Однажды утром я проснулся и только надел башмаки, как вдруг понял: кого-то должны освободить. Я так ясно уловил эту мысль и так поверил в нее, будто мне шепнули на ухо: «Кого-то должны освободить». Я постоял минуту, вслушиваясь в эти слова. Они возникли во мне самом, и чем больше я о них думал, тем сильнее верил. Чувство это настолько захватило меня, что после завтрака я стал высматривать Будлонга, чтобы рассказать ему. Но Будлонга не было на поверке, заключенные из его барака объяснили, что он пошел к врачу, потому что вечером его знобило. Малярия, конечно, подумал я. Ничего, увижусь с ним попозже.

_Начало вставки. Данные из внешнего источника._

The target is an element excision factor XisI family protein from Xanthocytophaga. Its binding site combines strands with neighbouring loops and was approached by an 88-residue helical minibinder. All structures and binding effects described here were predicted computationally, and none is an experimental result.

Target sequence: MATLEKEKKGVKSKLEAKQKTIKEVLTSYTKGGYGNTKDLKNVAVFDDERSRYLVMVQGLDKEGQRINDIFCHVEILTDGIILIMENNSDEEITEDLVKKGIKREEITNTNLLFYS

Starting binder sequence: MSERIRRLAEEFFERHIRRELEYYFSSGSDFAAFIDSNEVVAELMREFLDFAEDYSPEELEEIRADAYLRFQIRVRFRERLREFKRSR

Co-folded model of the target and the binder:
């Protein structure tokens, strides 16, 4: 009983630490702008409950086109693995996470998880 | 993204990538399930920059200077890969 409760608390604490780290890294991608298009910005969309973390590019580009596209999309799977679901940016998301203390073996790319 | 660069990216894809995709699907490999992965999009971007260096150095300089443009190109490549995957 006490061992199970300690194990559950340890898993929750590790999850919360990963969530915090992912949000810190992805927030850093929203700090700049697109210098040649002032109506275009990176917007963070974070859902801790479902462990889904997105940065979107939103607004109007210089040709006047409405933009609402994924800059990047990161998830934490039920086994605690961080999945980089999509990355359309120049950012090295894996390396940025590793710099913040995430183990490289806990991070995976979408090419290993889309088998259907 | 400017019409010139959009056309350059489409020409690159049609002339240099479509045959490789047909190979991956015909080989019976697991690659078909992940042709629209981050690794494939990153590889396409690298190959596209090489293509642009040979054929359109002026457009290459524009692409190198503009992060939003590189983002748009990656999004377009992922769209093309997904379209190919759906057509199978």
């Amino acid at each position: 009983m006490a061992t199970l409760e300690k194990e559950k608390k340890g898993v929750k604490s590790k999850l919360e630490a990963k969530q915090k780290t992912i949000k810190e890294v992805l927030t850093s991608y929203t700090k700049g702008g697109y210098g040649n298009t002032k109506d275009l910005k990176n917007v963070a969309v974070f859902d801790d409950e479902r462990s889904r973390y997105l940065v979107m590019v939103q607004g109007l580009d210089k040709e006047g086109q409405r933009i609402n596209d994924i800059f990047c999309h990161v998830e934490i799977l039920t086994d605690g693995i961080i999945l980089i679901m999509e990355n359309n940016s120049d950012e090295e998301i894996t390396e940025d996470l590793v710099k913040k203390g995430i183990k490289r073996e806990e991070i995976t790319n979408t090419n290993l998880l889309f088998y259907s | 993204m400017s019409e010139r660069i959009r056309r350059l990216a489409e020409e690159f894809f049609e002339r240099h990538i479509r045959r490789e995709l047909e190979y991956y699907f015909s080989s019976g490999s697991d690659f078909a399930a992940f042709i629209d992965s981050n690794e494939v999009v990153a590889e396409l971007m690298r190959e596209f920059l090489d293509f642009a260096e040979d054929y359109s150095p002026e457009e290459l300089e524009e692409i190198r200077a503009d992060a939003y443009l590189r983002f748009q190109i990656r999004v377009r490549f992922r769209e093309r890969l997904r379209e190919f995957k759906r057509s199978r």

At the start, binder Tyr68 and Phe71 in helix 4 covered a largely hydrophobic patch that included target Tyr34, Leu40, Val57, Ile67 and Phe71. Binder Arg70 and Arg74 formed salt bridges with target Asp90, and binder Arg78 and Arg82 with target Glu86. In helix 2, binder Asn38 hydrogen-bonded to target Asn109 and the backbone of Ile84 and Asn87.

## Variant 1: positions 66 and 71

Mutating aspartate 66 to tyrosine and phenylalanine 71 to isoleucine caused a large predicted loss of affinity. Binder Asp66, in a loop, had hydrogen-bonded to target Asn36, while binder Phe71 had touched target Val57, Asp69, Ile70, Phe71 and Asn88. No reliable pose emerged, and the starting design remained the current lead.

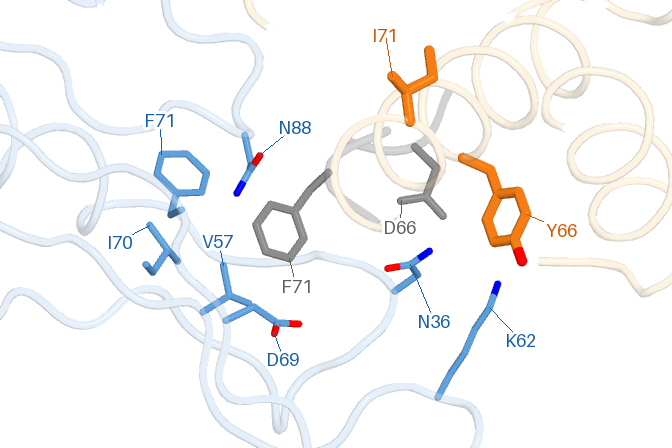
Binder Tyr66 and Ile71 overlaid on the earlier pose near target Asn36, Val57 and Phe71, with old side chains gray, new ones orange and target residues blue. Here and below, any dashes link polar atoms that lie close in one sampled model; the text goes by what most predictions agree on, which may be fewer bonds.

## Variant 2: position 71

За работой я начал размышлять, кого же из нас скорей всего освободят. Я припомнил, что перед самым отъездом из Иваига офицер проглядывал наши дела и дал нам понять, что на освобождение могут надеяться человек двенадцать. В том числе Будлонг и я. Я чуть не подпрыгнул. Нас с Будлонгом освободят! Может быть, приказ придет со следующей почтой. Я быстро подсчитал: понедельник, вторник, среда. В среду нас освободят!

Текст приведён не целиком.